The bitcoin daemon on the online machine, a.k.a. the "watch-only" bitcoind, is used for tracking addresses and requires the full blockchain. For this, a more powerful computer is desirable. In particular, importing addresses is especially CPU-intensive. You'll also need plenty of free disk space for the rapidly-growing blockchain (~20GB at the time of writing).
The standard bitcoin daemon at present lacks the watch-only address support we need, so you'll have to get and compile a patched version by Bitcoin core developer Pieter Wuille, aka Sipa. Fortunately, it builds out of the box when the proper dependencies are installed.
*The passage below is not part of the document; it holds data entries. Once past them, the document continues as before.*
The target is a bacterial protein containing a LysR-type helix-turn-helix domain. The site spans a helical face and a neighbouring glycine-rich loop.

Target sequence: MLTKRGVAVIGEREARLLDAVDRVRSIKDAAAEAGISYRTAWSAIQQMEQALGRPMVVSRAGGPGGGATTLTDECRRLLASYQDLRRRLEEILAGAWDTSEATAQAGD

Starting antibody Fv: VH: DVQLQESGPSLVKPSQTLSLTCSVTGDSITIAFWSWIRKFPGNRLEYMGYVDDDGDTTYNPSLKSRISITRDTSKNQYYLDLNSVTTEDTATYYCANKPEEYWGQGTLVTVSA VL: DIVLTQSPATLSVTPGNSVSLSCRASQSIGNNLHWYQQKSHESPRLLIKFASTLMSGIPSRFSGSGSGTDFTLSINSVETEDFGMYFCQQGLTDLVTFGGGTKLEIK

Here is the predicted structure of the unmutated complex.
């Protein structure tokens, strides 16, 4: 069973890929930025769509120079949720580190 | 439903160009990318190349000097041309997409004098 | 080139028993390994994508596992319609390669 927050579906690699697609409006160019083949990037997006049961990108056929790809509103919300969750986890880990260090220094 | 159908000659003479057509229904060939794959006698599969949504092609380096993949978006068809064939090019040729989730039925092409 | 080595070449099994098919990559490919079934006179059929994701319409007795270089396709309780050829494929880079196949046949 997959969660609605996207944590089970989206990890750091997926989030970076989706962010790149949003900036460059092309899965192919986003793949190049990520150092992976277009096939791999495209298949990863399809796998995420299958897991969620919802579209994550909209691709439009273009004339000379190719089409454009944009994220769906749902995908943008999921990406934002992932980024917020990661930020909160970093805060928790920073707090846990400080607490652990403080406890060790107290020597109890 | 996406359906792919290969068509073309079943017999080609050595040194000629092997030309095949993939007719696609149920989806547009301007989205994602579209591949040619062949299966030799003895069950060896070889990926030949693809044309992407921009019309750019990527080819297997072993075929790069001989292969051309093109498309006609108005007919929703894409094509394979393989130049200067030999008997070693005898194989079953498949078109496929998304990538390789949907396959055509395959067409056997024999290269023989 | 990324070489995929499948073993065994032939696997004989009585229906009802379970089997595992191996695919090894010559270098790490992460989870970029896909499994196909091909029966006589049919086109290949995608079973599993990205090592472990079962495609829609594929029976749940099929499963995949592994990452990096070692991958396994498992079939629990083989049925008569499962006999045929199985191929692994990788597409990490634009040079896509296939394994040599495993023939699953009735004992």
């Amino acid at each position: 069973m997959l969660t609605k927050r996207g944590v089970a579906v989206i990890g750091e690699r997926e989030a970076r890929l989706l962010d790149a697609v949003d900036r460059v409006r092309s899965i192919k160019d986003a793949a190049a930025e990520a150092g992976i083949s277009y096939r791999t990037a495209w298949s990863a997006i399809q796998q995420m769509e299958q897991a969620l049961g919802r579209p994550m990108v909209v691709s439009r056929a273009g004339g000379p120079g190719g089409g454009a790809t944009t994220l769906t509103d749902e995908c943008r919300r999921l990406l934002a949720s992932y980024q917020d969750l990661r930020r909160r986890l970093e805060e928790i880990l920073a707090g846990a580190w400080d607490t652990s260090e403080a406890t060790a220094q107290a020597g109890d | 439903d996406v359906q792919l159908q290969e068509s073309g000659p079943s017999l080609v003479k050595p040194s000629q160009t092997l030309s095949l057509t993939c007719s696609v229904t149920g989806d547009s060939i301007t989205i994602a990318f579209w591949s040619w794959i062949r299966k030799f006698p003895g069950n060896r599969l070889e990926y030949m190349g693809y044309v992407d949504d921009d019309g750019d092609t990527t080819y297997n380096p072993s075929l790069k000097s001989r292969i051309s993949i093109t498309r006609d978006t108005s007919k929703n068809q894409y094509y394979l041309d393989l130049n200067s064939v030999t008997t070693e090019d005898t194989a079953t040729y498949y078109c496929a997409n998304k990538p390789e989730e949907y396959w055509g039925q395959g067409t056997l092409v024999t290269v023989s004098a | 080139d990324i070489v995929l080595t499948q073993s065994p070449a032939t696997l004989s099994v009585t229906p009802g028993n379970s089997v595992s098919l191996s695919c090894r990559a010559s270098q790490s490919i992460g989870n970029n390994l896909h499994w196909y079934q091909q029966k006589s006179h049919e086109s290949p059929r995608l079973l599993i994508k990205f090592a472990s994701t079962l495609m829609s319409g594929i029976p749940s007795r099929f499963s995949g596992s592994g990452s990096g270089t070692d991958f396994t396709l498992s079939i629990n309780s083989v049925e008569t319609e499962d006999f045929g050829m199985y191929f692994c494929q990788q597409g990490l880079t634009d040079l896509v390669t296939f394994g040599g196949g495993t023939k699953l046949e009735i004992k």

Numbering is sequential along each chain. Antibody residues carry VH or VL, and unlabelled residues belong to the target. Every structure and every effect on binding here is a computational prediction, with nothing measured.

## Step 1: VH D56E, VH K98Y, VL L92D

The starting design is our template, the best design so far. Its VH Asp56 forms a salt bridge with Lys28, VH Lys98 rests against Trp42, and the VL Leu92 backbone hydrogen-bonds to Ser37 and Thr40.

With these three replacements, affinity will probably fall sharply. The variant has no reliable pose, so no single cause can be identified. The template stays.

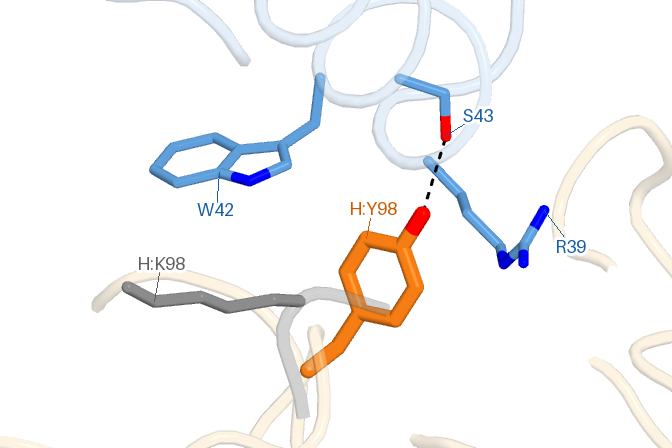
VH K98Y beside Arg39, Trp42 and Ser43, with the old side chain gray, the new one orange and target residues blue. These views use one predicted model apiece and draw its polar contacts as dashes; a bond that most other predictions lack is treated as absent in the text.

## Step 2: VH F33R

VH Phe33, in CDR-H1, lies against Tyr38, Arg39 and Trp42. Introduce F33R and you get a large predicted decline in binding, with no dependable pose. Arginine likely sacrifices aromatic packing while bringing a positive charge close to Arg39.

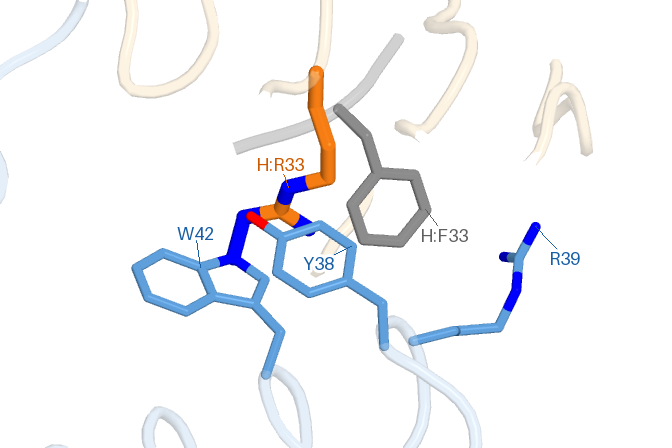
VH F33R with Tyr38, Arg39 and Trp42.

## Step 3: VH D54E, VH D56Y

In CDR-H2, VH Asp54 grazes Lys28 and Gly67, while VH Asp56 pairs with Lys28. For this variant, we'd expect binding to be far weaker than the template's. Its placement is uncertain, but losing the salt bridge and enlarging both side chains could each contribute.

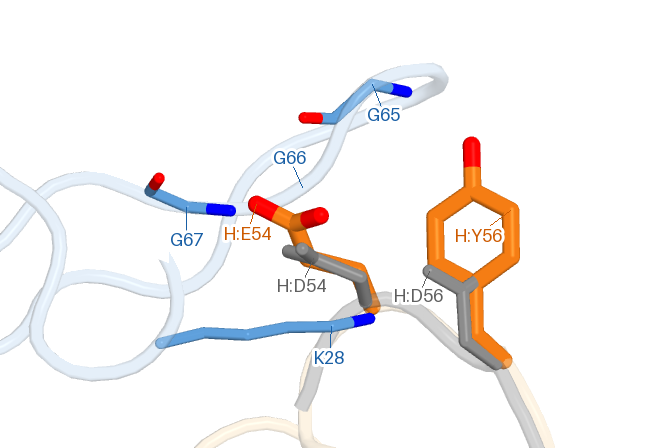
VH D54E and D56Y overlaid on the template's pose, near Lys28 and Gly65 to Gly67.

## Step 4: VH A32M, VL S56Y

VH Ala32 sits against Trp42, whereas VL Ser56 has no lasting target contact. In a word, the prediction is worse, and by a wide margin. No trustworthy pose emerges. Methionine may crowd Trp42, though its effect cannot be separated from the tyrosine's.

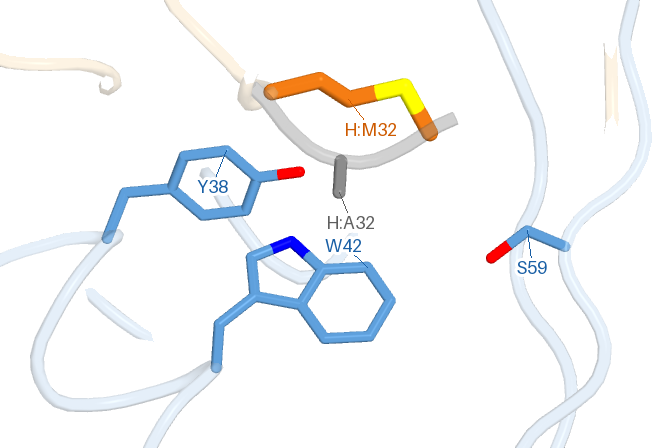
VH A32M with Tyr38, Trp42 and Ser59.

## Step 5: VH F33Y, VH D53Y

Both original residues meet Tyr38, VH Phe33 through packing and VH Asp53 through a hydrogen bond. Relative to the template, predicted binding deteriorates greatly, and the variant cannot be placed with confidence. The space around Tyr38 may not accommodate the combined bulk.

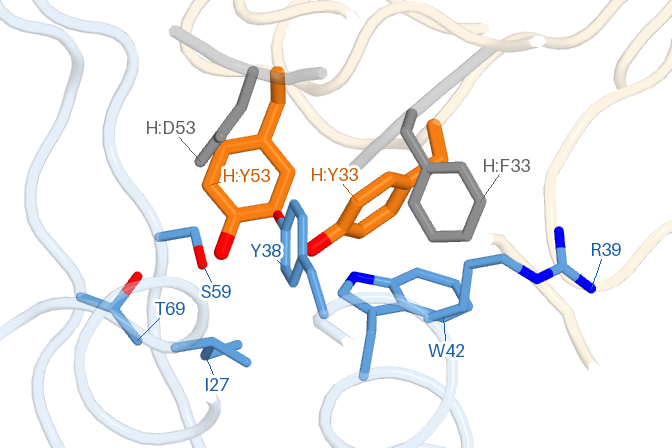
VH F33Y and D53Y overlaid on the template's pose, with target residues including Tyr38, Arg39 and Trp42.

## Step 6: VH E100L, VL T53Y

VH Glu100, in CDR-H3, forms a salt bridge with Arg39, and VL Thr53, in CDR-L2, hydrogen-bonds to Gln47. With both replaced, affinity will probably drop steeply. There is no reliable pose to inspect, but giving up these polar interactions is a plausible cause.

The boost development packages are the dependencies you're most likely to be missing. Check that the following are on your system (package names may vary; the version should be 1.48 or greater):
libboost-system-dev
libboost-filesystem-dev
libboost-program-options-dev
libboost-chrono-dev
libboost-test-dev
libboost-thread-dev
Download the bitcoin-watchonly zip archive (commit a13f1e8
[check])
from GitHub, configure, and build:
$ unzip watchonly.zip
$ cd bitcoin-watchonly
$ ./autogen.sh
$ ./configure (add --with-incompatible-bdb if libdb version > 4.8)
$ make -j4 src/bitcoind
With your online machine connected to the Internet, start the freshly compiled daemon and let it synchronize the blockchain, taking care to move any existing wallet.dat out of harm's way beforehand. You'll use the new wallet created by the daemon upon startup as your tracking wallet.
Congratulations! Your MMGen installation is now complete.